Erdal Atabek
Erdal Atabek erdalatak@gmail.com Son Yazısı / Tüm Yazıları

Oktay Akbal’dan Levent Üzümcü’ye bayrak yarışı…

07 Eylül 2015 Pazartesi

İnsanlığın bayrak yarışıdır bu.
İnsan olmanın, insan olabilmenin, insanca yaşayabilmenin bayrak yarışı.
Tarih boyunca insanın uğradığı zulme karşı çıkanların, insanın doğadışı güçlere kurban edildiği, baskılara isyan edenlerin taşıdığı bayrağın elden ele verildiği yarış.
Sokrates’lerin akılcılığı, Spartaküs’lerin isyanı, Montaigne’lerin, Voltaire’lerin aydınlanması ile akıldışı zulümlere karşı çıkışın bayrağını taşımanın gücüdür bu.
Oktay Akbal dünya çapında bir öykücümüzdür. Ama ömrünü çok sevdiği sanatı kadar, hatta ondan da fazla, ülkesinin demokrasi ve insanlık mücadelesine verdi. 12 Eylül faşist yönetimine karşı çıktı. Sonra AKP yönetiminin ülkeyi nereye götürdüğünü gördü, karşı çıktı.
Kendisine söylenen “Oktay Bey, yazıyorsun yazıyorsun da ne oluyor? Görüyorsun ki bir şey değişmiyor” sözünden etkilendi, bunu yazdı. Ben de yanıt vermiştim, “Sevgili Oktay Bey, sen yazdın, ben okudum, işte şimdi ben de yazıyorum. Yazdıkların kimleri etkiliyor, biliyor musun? Sen yazmanı sürdür, mutlaka yerine ulaşır” demiştim.
Tiyatro sanatçımız Levent Üzümcü’yü izliyorum. O da insanlık yolunun yolcusu. Haksızlıklara karşı susmuyor, zulme karşı direniyor, bunun sancılarını çekiyor. Soruşturma açtılar, görevine son verdiler. Ama işte çağının sanatçısı. Gerçek sanatçı. Gerçek sanatçı susmaz, yutkunmaz, bildiğini, gördüğünü, düşündüğünü söyler.
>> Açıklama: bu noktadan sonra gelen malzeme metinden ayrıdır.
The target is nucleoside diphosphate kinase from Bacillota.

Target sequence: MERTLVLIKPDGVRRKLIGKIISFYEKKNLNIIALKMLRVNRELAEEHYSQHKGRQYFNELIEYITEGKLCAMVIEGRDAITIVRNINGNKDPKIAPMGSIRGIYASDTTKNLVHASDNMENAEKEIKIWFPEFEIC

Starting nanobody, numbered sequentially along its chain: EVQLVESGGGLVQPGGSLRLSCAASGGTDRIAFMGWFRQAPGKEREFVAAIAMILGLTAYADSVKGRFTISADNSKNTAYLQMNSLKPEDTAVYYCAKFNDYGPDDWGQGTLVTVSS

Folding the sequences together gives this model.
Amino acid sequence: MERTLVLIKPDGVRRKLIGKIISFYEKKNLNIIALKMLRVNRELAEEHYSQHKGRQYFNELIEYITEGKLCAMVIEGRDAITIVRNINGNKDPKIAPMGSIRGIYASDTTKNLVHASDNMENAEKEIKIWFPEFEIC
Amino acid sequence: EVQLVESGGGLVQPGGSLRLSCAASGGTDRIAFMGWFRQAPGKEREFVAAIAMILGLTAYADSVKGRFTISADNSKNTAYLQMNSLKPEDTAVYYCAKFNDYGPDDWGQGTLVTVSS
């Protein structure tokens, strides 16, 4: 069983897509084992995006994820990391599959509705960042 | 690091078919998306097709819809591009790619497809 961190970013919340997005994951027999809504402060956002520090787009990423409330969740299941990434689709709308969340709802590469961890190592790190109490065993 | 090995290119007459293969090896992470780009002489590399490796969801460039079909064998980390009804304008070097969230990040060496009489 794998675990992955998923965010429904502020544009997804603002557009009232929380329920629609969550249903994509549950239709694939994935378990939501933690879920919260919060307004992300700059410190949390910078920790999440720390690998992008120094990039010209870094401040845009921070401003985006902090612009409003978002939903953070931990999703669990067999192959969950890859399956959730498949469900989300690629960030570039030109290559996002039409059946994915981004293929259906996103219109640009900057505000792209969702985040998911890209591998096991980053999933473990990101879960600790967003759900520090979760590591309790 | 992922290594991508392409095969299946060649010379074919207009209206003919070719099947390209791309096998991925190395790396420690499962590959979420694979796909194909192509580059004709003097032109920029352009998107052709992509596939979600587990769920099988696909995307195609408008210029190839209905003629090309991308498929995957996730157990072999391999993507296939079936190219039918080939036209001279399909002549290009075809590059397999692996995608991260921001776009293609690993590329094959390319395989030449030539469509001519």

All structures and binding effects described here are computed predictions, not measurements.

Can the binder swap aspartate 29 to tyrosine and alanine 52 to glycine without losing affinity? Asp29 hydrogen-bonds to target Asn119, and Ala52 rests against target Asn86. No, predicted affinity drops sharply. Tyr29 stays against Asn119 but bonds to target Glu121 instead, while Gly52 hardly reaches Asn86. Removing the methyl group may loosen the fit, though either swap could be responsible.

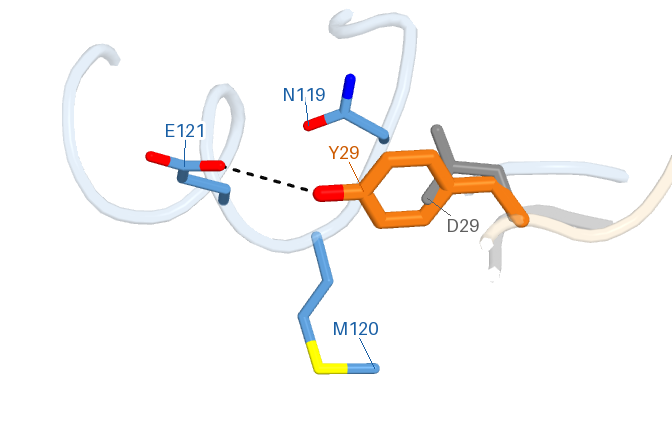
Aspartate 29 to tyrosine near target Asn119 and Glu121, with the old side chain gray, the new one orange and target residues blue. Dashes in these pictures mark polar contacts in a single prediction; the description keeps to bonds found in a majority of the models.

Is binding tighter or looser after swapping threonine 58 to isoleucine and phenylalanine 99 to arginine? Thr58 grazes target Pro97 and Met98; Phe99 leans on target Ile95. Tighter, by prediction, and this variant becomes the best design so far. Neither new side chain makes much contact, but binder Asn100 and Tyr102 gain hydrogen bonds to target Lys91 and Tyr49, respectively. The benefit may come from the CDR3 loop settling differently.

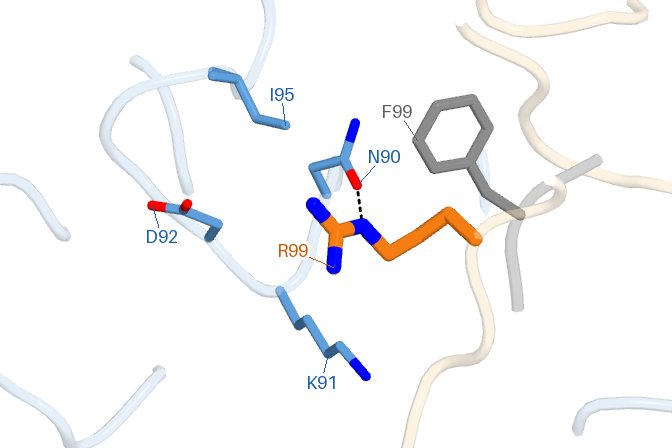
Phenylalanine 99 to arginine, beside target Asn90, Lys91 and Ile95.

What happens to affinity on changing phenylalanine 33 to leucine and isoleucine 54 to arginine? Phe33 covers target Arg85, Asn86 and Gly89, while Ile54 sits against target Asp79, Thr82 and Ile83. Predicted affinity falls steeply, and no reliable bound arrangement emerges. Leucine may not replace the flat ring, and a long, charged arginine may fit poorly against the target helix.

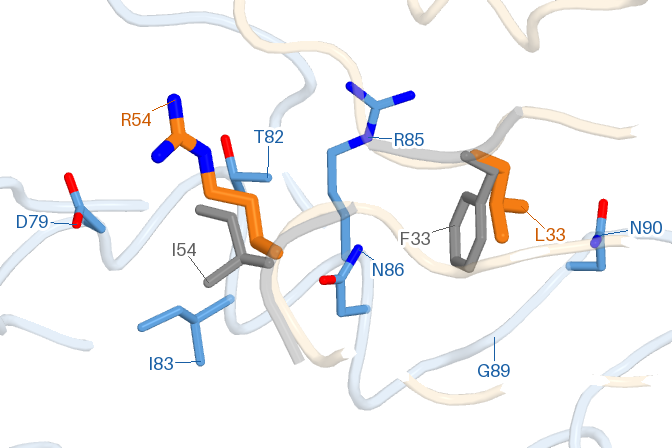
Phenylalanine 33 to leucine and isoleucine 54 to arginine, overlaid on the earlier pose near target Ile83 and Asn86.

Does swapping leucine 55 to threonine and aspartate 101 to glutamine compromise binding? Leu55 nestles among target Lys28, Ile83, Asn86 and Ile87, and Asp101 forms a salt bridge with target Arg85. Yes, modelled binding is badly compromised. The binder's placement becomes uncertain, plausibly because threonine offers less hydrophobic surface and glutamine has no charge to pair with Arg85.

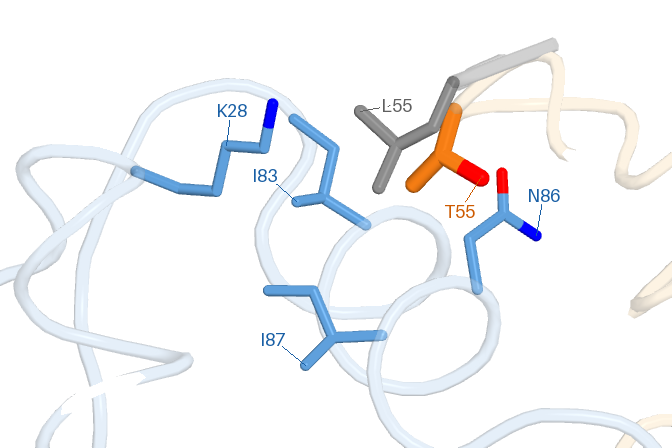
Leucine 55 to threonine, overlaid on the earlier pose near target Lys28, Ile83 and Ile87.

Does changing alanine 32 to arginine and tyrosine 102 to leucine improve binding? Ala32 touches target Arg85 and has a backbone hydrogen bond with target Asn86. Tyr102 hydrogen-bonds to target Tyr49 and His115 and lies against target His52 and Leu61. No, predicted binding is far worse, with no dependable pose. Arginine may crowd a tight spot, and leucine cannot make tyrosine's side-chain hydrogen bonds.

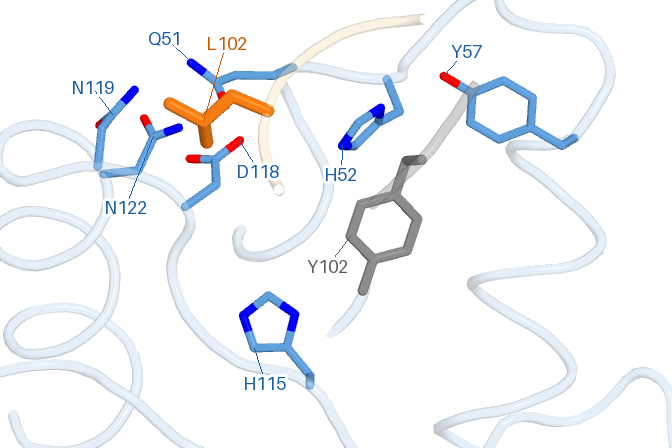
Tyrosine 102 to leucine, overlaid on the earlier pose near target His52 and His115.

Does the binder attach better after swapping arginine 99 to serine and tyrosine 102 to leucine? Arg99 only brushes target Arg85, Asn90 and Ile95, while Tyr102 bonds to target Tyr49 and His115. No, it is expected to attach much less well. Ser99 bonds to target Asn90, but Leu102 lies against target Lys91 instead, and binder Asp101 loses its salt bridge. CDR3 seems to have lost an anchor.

Hepsi yapar mı bunu?

***

Hayır, hepsi yapmaz.
Günümüzde de, ülkemizde de susanlar, yutkunanlar var. İçinden söylenenler, mırıldananlar, kimsenin olmadığı yerde sızlananlar var. Dahası da var. Saraya sığınanlar. Ulufe bekleyenler. Gücün önünde eğilip kendini -elbette yüklüce çıkarını- güvenceye alanlar var. Yalakalıktan soytarılığa uzanan bir çizgide yerlerini alanlar... Her ülkede, tarihin her döneminde görüldü bunlar.
Ama insanlık bayrağını tutan eller arasında yer alamadı böyleleri. Tarihin kızarmış sayfalarında anıldılar.
İnsanlık bayrağını taşıyanlar, elden ele verenler, Eduardo Galeano’lar, Pablo Neruda’lar, Pablo Picasso’lar, Nâzım Hikmet’ler, Aziz Nesin’ler, Yaşar Kemal’ler ve şimdi Oktay Akbal’lar tarihteki yerlerini alıyorlar.
Unutulmazlar Galerisi”, insanlığın yüz akını sonsuz kalıcılığa taşıyacak.
Gerçek sanatçılarımız her türlü zulme karşı, insanlık suçlarına karşı, her türden zorbalığa, faşizme karşı mücadelelerini sürdürecek. Ataol Behramoğlu kardeşimin 50. yıl kutlamaları sadece onun değil, ülkemin yıllar boyu sürdürülen uygarlık mücadelesinin tarihidir.
Barış adına acılar çekmiş Barış Derneği üyeleri bu mücadele tarihinin tanıklarıdır.
İşte, Levent Üzümcü kardeşim de bu mücadelenin genç bir bayrak yarışçısı. Kendisiyle tanışamadım ama elbette onu tanıyorum.

***

Tarih uzun bir süreçtir.
Ama insan için tarih kendi yaşadığı süredir. İnsan yaşarken yaptıklarının sonucunu da görmek ister.
Sevgili Oktay Akbal da ülkesinin, uğrunda hayatını verdiği uygarlığa eriştiğini görmek isterdi. Bunu göremedi. Ama yıllar yılı taşıdığı bayrağın yeni ellerde yükseldiğini görmüş olmalıdır.
Che Guevara ne güzel söyledi: “Eğer şarkılarımız dilden dile gezecekse, silahlarımız elden ele geçecekse ölüm hoş geldi, safa geldi.”  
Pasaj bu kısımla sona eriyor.